Is Who wants to be a millionaire just a game of luck?

I mean, there's 33.34% chance of being right unless the person happens to know the right answer, and lifelines can only get you so far into the game.

Let's say there are 15 questions with 4 choices each. Let's also say there are 3 lifelines: call-a-friend, 50-50, and ask-the-audience.

For each of the 15 questions, there is only 1 correct answer, and 3 incorrect answers, so immediately your chances are 1/3 = 33.34%. You can use each lifeline once. Using phone-a-friend, let's say gives you a 95% chance the person you call is correct. So 1 question is 95%. Similarly, we can say ask-the-audience gives you a 95% chance. Finally, 50-50 will remove 2 wrong answers, so you have 1 right answer and 1 wrong answer, so you basically know the answer. To recap:

Question 1: 33.34%
Question 2: 33.34%
Question 3: 33.34%
Question 4: 95% <--- ask-the-audience
Question 5: 33.34%
Question 6: 33.34%
Question 7: 33.34%
Question 8: 33.34%
Question 9: 95% <--- phone-a-friend
Question 10: 33.34%
Question 11: 33.34%
Question 12: 33.34%
Question 13: 33.34%
Question 14: 33.34%
Question 15: 100% <--- 50-50
Total: 690.08%
Divided by 15 questions = 46.00%
So basically, it's more a less a game of chance, but more than half the people on the show will lose, so it's not very fair.
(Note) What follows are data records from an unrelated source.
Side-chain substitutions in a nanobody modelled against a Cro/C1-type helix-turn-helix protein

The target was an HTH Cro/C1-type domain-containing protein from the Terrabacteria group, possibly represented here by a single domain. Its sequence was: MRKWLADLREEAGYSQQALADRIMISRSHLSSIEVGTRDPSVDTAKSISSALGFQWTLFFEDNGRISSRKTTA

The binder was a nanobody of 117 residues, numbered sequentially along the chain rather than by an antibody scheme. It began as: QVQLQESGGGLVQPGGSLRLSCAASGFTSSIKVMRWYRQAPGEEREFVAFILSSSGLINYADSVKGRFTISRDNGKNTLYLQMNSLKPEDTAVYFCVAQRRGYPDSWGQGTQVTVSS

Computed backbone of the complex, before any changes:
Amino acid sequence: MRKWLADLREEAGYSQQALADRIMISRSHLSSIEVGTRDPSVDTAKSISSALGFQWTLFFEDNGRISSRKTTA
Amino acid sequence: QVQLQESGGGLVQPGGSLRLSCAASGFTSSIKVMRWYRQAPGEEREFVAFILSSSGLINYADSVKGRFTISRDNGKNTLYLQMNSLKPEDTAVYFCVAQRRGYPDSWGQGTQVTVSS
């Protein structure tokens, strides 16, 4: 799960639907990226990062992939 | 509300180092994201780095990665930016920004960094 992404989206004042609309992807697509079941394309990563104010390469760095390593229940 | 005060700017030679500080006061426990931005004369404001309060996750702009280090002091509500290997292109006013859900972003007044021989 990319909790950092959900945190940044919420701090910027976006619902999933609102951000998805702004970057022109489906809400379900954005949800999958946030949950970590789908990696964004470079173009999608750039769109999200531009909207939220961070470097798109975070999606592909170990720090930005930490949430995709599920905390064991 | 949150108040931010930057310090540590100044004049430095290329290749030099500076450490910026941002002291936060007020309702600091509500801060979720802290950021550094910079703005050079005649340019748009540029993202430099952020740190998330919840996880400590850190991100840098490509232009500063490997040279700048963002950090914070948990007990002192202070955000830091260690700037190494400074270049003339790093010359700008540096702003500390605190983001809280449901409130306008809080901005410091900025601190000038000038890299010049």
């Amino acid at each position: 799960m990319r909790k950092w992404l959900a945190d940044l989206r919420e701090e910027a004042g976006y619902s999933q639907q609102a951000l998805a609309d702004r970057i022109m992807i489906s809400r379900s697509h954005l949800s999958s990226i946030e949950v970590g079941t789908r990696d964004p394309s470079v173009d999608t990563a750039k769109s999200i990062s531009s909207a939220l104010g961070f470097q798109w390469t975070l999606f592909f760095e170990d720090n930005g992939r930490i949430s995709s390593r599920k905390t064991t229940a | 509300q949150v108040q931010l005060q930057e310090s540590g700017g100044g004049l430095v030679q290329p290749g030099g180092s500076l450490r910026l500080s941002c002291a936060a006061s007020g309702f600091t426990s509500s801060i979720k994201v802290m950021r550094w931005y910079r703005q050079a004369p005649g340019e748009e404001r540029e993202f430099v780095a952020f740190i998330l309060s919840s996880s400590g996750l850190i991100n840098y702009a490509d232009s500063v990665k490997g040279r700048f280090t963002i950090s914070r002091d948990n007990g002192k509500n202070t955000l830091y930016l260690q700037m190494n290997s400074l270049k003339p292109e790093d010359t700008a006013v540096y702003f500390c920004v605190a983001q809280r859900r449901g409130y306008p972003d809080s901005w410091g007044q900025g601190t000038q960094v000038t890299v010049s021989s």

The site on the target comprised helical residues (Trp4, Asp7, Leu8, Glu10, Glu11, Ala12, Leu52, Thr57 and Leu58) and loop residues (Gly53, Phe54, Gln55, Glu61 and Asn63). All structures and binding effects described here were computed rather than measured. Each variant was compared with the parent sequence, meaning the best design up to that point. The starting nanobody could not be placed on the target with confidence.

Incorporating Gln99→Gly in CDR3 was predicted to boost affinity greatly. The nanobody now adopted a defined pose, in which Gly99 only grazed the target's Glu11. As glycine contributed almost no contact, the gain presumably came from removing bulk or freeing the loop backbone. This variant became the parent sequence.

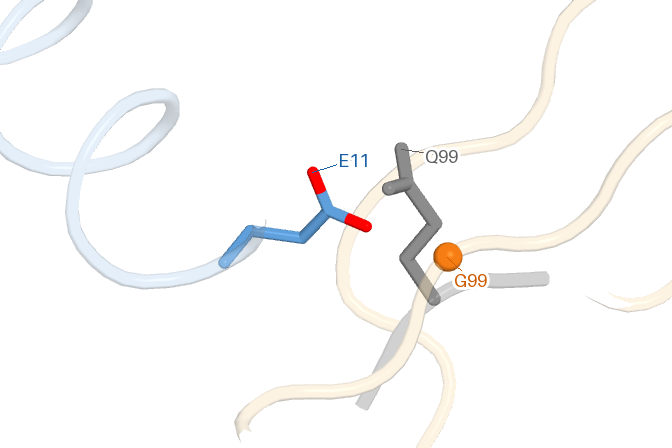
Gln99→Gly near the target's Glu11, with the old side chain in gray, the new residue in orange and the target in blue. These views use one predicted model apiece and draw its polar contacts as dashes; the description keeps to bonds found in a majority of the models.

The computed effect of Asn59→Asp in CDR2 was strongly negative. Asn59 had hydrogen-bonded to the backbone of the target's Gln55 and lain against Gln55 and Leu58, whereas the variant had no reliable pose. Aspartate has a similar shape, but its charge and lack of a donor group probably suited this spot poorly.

That show is making tons of money off of people.

>> No.5976630

no.
go away.

>> No.5976636

>>5976624
;)

1/10; made me chuckle

>> No.5976637

>>5976624
Wouldn't you have a 1/4 change of guessing a correct answer? 25%?

>> No.5976640

Except you're not stabbing in the dark. If you know the answer, you have a 100% change of getting it right.